Мы по-дурацки постояли у подъезда, в котором скрылся Борис.
Сначала Люся еще пыталась остановить его жалобными криками в парадной:
- Боря, Боря!
Но подъезд безмолвствовал, дом спал, ни единого огонька за темными окнами.
- Может, он хочет броситься с пятого этажа? - спросила Люся.
- Ага, - съязвила Наташка, ведь мы тряслись от холода самостоятельно, а Люська грелась в объятиях Гужова. - Наш дом ему слишком мал. Только адмиральский впору.

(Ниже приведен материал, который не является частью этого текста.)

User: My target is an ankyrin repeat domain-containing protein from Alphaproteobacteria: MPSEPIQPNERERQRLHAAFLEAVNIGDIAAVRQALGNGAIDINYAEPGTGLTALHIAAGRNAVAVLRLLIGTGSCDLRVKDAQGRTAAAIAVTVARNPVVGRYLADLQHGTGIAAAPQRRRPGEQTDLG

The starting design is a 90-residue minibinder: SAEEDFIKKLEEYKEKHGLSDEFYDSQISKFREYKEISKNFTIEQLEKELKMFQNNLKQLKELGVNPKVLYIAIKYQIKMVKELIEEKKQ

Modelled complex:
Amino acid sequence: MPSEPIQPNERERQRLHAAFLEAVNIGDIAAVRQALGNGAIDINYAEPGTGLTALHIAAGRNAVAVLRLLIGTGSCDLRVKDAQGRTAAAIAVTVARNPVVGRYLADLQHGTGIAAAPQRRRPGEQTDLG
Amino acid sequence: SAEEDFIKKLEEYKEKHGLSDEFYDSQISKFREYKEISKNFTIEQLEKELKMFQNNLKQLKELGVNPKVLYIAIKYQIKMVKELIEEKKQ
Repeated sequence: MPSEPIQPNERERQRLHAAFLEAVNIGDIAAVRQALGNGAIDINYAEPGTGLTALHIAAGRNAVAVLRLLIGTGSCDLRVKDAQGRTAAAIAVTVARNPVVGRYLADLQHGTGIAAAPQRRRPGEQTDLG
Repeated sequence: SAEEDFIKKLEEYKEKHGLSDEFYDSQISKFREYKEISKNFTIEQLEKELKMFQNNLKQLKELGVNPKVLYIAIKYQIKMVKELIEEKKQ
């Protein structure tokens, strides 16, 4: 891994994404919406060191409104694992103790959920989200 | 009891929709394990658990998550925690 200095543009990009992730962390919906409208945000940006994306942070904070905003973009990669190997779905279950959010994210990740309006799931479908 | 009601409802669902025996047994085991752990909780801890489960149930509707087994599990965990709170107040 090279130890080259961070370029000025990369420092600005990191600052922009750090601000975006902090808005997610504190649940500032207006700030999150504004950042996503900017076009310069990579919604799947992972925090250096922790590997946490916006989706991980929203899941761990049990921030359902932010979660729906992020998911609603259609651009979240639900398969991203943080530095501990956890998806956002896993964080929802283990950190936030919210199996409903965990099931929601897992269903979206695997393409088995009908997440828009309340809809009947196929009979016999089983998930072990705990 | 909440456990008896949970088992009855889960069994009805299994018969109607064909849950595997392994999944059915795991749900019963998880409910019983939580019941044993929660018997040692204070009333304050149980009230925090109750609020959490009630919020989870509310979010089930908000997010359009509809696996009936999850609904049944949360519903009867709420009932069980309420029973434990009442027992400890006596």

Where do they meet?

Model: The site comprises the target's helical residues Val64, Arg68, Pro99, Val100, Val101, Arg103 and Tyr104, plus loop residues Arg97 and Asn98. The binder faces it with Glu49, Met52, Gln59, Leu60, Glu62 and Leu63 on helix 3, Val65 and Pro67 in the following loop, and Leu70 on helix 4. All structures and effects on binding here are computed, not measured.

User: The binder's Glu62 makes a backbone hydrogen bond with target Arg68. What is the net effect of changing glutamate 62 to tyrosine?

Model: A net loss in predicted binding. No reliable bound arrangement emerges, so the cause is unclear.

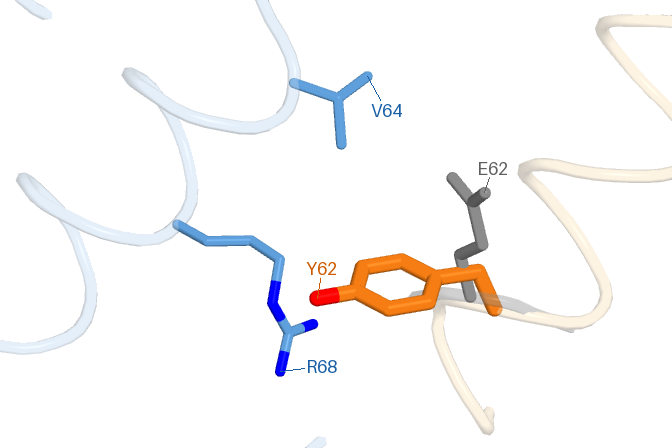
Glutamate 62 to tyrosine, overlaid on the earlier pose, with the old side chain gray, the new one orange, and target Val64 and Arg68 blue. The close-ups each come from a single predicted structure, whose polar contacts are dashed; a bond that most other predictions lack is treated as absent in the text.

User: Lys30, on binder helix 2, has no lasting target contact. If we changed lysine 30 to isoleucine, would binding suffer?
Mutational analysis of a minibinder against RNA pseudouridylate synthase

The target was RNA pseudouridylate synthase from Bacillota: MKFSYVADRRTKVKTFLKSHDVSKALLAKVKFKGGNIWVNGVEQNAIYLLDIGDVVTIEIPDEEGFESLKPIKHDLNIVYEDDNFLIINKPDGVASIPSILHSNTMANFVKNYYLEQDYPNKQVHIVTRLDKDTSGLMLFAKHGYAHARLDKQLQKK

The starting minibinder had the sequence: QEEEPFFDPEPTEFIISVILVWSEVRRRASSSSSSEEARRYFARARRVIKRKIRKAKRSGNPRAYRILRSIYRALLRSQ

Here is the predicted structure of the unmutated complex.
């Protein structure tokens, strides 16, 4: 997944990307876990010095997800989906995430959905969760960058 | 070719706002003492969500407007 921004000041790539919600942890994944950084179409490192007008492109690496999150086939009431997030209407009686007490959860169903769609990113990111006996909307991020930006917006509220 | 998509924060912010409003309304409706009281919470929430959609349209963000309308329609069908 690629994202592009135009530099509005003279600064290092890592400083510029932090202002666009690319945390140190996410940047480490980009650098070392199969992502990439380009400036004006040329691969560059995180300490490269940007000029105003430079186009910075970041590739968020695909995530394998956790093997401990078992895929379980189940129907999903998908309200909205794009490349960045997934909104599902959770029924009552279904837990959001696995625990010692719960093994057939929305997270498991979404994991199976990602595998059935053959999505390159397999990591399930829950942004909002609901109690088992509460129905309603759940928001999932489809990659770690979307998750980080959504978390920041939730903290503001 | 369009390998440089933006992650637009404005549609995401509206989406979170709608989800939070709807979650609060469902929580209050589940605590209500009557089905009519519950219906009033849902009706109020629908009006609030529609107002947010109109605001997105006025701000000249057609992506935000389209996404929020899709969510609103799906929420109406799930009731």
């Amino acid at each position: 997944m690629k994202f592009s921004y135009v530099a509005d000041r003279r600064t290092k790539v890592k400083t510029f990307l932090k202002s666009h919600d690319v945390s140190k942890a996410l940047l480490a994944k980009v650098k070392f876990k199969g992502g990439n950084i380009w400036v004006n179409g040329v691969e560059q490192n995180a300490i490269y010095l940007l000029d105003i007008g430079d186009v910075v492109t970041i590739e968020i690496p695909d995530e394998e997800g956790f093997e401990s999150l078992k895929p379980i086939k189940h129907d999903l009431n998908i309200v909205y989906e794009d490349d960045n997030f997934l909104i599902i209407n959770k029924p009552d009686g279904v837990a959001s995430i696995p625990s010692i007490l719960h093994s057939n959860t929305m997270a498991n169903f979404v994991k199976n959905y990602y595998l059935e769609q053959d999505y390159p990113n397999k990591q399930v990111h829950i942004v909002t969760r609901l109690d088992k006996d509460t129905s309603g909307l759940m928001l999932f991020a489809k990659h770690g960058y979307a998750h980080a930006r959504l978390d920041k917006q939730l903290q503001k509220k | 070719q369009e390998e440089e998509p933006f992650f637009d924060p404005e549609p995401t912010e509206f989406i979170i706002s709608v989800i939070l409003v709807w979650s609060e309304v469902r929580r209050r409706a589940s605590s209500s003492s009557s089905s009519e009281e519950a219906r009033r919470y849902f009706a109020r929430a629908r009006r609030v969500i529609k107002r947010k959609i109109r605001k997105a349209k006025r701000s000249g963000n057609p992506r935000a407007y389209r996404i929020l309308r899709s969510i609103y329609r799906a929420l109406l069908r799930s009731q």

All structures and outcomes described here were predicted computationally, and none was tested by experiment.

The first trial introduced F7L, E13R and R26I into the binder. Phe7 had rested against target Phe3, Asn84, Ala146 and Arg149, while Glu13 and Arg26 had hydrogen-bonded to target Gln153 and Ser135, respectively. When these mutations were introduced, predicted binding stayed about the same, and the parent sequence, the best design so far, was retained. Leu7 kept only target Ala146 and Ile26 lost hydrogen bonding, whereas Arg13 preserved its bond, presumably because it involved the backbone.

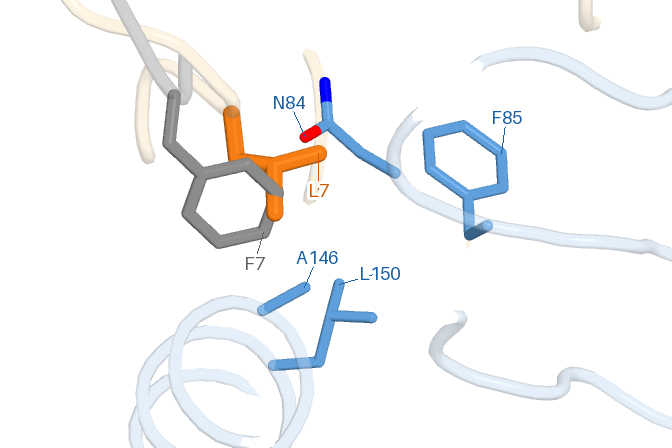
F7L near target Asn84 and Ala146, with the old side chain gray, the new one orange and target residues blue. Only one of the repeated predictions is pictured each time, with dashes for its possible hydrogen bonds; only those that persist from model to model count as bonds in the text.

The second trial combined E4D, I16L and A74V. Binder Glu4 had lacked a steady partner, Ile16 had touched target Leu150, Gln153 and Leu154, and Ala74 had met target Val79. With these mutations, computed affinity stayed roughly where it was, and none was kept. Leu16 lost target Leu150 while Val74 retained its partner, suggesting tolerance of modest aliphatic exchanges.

В подтверждение ее слов вспыхнули окна Бибигоновой квартиры. Нам стало противно, весь предыдущий рывок, мотивированный состраданием к ближнему, от нашего дома до дома Бибигона оказался бессмысленным. Борис бежал не топиться, а жаловаться. Интересно, что он будет просить и у кого? У Бибигона, возглавляющего дивизию, чтобы он снял Гужова с занимаемой должности, или у Бибигоншы, возглавляющей женсовет гарнизона, чтобы Люську вернули законному мужу?
Зря мы его жалели! В этом вся проблема. Из-за этого фискала, выбравшего из всех орудий мести самое подлое, кошки исцарапали душу - все-таки Борис вошел в Люсину жизнь не без моей поклевки. Один раз врезал бы Гужову, возможно, потом было бы больно физически, но морально - никогда. Особо настаиваю на пользе мордобоя.

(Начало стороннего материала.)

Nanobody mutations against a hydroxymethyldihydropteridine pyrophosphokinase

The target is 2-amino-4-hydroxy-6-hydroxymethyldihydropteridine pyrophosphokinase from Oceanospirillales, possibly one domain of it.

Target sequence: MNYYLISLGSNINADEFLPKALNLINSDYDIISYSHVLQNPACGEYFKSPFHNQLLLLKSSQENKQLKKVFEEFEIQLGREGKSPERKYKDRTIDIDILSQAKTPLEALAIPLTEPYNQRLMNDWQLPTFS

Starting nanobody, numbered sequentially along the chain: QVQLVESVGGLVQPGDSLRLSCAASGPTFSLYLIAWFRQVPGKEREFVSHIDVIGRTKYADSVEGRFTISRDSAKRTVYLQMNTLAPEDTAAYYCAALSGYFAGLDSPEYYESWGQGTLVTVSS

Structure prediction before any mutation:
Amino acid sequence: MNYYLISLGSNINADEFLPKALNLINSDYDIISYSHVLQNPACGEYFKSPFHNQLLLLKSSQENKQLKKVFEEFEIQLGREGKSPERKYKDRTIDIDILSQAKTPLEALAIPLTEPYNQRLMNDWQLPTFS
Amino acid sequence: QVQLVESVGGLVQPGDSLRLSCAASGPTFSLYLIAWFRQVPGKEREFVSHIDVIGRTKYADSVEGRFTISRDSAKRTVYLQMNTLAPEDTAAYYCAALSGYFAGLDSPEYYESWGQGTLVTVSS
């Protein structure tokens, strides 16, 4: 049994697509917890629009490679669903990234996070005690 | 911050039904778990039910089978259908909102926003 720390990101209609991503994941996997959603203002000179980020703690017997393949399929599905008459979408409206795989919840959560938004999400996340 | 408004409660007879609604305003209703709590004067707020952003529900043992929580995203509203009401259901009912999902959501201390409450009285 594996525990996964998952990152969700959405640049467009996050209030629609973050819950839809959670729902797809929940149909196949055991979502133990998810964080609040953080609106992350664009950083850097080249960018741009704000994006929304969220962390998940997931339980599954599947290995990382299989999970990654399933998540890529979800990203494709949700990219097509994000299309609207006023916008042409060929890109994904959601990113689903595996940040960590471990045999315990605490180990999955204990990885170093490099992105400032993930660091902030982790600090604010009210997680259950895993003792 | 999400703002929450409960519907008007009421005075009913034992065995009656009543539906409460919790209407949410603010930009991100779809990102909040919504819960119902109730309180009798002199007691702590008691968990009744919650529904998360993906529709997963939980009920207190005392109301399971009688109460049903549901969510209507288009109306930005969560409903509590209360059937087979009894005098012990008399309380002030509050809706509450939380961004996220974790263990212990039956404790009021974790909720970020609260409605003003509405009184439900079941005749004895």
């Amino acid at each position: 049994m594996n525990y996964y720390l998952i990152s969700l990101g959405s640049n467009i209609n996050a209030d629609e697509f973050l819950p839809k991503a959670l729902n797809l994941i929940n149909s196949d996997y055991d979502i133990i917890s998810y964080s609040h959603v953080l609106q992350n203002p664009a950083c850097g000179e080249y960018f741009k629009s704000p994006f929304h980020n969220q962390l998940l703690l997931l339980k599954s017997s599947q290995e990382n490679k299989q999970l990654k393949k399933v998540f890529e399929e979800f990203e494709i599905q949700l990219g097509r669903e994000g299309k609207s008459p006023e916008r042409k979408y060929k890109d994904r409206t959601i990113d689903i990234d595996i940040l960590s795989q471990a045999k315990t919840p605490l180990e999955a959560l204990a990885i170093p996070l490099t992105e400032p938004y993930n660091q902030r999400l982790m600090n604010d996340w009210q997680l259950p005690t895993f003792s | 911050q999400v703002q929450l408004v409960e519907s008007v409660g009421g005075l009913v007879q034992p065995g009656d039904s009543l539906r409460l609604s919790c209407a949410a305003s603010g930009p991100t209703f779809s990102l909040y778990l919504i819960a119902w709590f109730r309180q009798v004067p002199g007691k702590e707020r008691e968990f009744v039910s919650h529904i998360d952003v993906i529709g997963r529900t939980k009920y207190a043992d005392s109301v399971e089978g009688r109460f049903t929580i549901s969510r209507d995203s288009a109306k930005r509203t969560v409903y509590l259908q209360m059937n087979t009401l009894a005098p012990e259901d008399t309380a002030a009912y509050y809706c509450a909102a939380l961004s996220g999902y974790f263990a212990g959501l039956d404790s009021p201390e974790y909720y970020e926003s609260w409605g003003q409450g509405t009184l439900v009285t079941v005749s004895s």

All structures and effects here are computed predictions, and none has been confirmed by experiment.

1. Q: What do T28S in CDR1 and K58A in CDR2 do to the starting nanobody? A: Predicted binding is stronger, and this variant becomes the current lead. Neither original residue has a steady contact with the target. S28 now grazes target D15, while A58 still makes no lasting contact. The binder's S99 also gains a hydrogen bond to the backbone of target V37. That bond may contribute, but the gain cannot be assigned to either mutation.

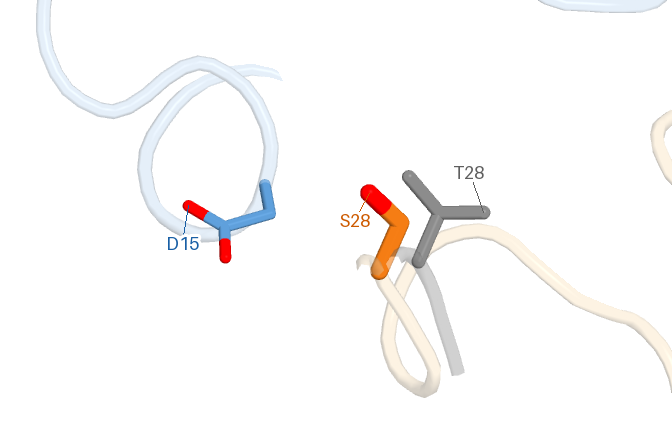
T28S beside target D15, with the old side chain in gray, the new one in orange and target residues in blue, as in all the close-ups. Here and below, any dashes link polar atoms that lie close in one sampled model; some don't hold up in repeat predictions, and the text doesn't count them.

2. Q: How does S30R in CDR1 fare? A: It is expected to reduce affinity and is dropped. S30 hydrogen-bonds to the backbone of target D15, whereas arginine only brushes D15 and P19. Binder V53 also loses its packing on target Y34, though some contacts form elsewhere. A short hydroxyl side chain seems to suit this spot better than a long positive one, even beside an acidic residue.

- Лучше бы он утопился, - изрекла я.
- Все равно бы не утонул, - поддержала меня Наташа.
Люся развернулась и как слепая пошла прочь, Гужов тактично следовал поодаль. Хлюпая шлепками по раскисшей дороге, мы с Наташей тоже заковыляли к дому. О чае и теплой постельке больше не мечталось.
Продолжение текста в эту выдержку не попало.